The word "structures" marks the lines you need; copy each of them from the data.

[Data items]
*-*-*

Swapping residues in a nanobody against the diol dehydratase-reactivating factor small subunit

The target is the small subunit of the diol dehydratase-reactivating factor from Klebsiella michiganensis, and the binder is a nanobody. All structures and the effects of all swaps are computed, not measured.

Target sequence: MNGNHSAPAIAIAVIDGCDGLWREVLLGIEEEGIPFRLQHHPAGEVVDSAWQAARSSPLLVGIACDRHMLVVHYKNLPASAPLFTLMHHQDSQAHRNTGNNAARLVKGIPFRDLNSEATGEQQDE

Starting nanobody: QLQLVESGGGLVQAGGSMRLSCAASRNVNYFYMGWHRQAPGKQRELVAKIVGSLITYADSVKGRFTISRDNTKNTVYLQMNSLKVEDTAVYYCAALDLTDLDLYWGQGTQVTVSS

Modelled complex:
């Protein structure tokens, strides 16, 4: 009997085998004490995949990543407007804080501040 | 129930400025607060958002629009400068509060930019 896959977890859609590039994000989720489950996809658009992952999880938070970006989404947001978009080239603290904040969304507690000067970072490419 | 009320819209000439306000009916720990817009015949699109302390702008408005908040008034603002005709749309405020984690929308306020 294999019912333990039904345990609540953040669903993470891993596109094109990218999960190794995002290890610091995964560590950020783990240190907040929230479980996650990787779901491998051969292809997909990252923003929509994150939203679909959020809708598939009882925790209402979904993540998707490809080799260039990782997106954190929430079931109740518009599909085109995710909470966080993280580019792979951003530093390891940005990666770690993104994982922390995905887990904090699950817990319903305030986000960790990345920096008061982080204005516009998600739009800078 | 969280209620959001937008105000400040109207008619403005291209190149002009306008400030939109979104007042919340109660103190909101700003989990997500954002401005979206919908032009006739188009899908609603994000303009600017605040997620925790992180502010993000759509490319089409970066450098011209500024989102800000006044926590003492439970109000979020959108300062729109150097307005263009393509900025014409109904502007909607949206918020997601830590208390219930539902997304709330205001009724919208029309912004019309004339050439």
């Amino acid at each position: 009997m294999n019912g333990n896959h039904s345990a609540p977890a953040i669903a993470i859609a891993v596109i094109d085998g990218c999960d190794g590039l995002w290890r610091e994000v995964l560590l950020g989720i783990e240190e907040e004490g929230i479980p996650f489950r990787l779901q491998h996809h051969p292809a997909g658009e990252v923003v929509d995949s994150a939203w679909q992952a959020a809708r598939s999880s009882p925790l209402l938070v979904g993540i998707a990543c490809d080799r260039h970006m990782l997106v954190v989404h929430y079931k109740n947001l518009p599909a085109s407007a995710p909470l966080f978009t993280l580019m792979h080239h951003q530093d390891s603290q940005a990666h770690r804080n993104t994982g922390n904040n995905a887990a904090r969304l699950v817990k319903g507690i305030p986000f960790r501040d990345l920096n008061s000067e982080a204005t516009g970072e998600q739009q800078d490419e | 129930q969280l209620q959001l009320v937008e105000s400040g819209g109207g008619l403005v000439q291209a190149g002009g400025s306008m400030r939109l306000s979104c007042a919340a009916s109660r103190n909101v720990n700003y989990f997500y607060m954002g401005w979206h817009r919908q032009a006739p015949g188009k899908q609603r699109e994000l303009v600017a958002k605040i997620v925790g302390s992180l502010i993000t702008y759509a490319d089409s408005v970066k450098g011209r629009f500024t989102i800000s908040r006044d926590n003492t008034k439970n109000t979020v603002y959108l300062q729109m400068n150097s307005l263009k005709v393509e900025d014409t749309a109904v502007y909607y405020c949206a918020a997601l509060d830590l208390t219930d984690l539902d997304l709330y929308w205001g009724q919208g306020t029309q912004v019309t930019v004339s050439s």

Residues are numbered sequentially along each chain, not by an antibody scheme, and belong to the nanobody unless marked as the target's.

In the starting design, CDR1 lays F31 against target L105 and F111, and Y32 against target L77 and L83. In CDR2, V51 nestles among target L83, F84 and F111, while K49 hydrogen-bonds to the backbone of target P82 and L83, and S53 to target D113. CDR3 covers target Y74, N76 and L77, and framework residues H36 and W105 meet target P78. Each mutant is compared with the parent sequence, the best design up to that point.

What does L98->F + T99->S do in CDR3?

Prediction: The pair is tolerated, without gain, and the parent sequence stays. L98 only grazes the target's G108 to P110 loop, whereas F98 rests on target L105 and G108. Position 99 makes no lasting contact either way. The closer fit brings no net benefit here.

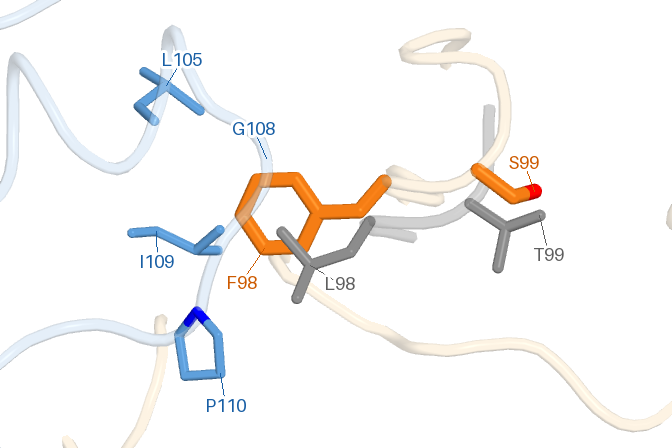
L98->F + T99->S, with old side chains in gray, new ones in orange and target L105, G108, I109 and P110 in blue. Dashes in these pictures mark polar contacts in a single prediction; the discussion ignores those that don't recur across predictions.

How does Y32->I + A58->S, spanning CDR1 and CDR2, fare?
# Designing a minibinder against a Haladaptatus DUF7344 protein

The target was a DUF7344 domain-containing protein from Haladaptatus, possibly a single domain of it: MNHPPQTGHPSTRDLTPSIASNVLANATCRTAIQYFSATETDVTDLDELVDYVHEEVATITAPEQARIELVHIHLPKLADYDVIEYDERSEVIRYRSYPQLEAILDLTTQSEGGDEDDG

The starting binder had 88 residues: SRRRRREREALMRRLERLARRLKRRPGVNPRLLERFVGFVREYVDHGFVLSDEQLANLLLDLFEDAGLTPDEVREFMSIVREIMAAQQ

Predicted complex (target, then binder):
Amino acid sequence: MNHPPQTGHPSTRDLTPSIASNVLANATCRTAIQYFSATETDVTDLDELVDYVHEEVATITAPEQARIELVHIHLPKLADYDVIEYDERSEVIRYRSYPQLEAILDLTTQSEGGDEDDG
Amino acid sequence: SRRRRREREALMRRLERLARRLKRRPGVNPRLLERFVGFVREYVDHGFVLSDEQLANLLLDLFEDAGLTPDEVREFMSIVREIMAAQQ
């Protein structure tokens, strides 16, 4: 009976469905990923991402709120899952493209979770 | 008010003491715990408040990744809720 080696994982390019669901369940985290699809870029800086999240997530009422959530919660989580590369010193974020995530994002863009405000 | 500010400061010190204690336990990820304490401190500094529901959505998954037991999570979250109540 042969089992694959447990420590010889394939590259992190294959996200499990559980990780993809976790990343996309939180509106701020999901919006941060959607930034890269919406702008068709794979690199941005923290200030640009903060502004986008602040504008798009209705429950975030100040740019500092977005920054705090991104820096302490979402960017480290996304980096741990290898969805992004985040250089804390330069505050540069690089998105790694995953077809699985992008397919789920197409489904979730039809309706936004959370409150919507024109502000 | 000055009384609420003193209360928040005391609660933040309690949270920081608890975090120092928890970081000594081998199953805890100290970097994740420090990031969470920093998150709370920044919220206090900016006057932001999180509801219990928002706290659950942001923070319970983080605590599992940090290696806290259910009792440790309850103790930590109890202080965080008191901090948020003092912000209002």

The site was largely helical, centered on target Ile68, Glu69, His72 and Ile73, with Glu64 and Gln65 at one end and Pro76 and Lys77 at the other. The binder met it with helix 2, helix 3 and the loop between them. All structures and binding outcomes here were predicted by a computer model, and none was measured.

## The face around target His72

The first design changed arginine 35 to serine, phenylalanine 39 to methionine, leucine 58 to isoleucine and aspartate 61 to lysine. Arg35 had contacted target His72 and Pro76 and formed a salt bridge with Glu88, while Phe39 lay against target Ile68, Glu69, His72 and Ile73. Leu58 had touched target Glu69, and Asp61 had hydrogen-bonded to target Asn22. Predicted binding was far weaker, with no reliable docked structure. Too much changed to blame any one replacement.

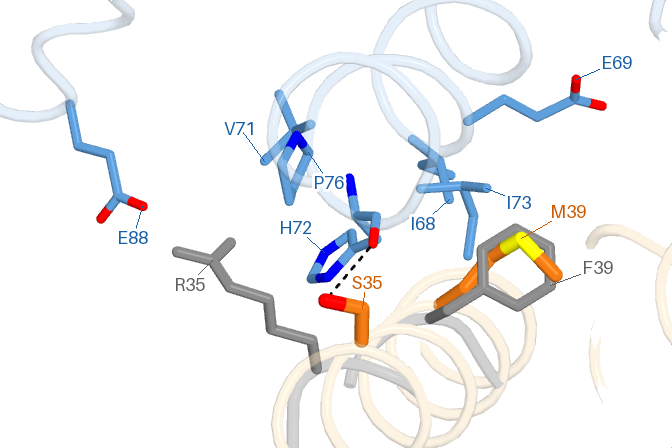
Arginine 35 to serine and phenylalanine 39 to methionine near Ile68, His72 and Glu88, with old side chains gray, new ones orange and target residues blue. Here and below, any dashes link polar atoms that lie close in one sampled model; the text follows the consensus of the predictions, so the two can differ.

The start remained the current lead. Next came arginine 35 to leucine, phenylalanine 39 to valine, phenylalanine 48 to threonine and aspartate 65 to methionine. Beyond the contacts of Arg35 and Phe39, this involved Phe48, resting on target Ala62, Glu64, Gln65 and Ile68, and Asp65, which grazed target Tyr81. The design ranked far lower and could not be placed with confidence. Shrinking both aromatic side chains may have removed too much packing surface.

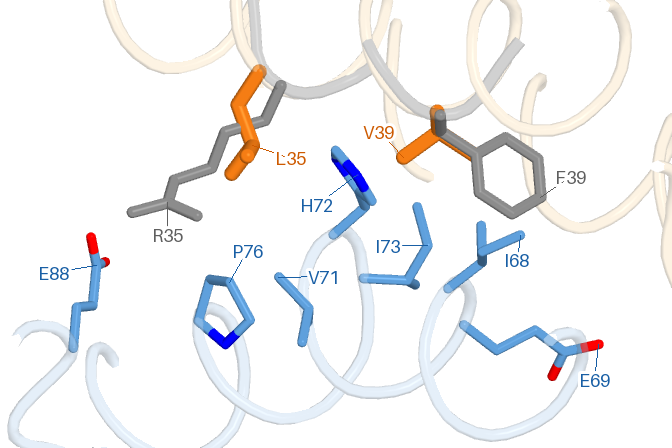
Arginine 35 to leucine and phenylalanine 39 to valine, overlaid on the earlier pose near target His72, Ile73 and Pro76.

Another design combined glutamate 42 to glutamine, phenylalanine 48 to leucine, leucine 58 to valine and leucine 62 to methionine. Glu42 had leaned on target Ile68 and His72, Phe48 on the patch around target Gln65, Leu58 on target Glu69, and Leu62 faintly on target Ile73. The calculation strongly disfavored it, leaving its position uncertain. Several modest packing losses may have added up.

*-*-*

Answer to this task:
The target is the small subunit of the diol dehydratase-reactivating factor from Klebsiella michiganensis, and the binder is a nanobody. All structures and the effects of all swaps are computed, not measured.
The site was largely helical, centered on target Ile68, Glu69, His72 and Ile73, with Glu64 and Gln65 at one end and Pro76 and Lys77 at the other. The binder met it with helix 2, helix 3 and the loop between them. All structures and binding outcomes here were predicted by a computer model, and none was measured.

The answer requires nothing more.